Day of the Lord

It is Rosh Hashanah, the Jewish New Year of 5786, or MMMMM.DCC.LXXXVI in Roman numerals, since I don’t know how to get a vinculum (overline) in this typesetting programme, and Donald Knuth doesn’t take emails. It is the first of the High Holidays, a day for sounding the ram’s horn, or shofar — to “Blow Up the Trumpet in Zion,” as we used to sing in Anglican. Henry Purcell’s glorious anthem was, however, written less than thirty-five decades ago. Some things are recent, some things are not.

For us — the people of God, and the Christians also in succession to the Jews — the Hebrew Yom Teruah is a prophecy of judgement, a call to repentance and thus of preparation for the life to come. In our seasonal calendar it falls near Michaelmas — the feast of Saint Michael and All Angels — the day on which fall terms used to begin. It is indeed a day of divine glory, but of ends as well as beginnings. That is the curious thing about the biblical revelation. The Bible — three-quarters of which is Old Testament — tells a story with a beginning, middle, and end. It does not, like other official texts, drone on forever, but has been thorough all the same, omitting trivialities. It makes us familiar with the boundaries of Heaven and Hell in this fallen world, and with the presence of angels and demons.

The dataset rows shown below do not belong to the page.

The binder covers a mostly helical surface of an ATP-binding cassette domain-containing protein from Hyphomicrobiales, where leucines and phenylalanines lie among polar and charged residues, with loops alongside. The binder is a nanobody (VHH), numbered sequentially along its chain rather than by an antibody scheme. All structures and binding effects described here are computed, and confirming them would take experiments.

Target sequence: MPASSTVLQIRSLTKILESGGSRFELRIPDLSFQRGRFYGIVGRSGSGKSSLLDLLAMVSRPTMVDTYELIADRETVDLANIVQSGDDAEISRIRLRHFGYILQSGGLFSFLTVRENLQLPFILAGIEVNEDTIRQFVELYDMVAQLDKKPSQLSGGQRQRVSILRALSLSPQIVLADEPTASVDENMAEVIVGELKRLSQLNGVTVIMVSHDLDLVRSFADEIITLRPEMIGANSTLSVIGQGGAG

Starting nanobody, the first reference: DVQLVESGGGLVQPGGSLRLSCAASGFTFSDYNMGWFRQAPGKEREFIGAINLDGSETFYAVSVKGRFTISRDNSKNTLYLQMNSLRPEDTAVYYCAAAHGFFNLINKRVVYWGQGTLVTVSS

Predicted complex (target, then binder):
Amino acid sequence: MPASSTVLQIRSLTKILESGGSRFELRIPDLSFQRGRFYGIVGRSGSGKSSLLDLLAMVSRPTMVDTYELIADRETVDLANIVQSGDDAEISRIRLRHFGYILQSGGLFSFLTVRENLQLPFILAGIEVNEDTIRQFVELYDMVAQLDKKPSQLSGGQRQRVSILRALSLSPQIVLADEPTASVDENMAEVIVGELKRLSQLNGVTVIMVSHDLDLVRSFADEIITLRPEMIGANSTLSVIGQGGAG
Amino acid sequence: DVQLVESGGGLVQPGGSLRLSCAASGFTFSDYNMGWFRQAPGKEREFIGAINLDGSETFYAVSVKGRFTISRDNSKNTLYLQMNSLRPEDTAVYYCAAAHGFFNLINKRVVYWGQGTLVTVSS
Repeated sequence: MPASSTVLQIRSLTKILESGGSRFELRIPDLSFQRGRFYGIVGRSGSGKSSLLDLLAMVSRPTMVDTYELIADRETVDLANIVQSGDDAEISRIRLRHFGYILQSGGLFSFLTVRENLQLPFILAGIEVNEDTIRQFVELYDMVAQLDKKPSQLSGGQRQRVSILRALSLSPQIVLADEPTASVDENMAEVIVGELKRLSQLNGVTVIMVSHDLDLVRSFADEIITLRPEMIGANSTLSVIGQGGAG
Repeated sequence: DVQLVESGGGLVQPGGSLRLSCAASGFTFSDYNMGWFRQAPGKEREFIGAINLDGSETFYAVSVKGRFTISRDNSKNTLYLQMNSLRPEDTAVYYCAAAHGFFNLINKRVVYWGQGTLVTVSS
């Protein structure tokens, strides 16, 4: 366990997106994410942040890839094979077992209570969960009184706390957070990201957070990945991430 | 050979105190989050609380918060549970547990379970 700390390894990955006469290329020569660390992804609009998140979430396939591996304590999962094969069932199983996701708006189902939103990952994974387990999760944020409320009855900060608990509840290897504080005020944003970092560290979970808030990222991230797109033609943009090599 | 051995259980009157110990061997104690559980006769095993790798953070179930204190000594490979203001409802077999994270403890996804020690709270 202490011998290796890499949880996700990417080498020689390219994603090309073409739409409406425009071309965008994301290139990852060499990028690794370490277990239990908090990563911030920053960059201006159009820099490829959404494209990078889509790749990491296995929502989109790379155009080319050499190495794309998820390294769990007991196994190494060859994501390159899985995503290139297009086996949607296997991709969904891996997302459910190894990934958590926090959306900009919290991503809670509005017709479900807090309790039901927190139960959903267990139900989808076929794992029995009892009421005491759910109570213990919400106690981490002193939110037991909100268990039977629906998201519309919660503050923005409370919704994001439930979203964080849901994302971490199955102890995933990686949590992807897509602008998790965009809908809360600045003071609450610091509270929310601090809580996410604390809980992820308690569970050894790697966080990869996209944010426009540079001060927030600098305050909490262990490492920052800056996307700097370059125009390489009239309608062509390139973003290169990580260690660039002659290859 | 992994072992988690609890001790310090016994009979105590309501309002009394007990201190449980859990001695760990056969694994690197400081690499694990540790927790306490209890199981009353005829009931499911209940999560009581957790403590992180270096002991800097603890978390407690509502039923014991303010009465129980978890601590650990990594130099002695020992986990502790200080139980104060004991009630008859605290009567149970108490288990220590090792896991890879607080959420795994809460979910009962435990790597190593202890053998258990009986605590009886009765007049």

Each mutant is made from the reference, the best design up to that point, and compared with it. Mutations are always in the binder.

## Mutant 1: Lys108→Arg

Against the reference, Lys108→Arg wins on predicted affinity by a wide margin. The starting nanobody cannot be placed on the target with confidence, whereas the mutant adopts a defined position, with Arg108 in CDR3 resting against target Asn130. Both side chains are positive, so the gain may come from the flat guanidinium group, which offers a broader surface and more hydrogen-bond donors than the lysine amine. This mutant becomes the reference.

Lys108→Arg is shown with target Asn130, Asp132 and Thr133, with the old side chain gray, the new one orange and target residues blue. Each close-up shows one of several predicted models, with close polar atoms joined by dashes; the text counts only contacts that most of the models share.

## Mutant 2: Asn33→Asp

The trumpet blast is, too, the sound of our warning.

The many — apparently millions — who are coming to the faith for the first time, in America and around the world, in light of the martyrdom of Charlie Kirk, have intuited that something is expected of them. Religion is not just another consumer purchase. The call to church and synagogue can and should be, rather, a new beginning.

As a politician much better than America deserves might add, “Thank you for your attention to this matter.”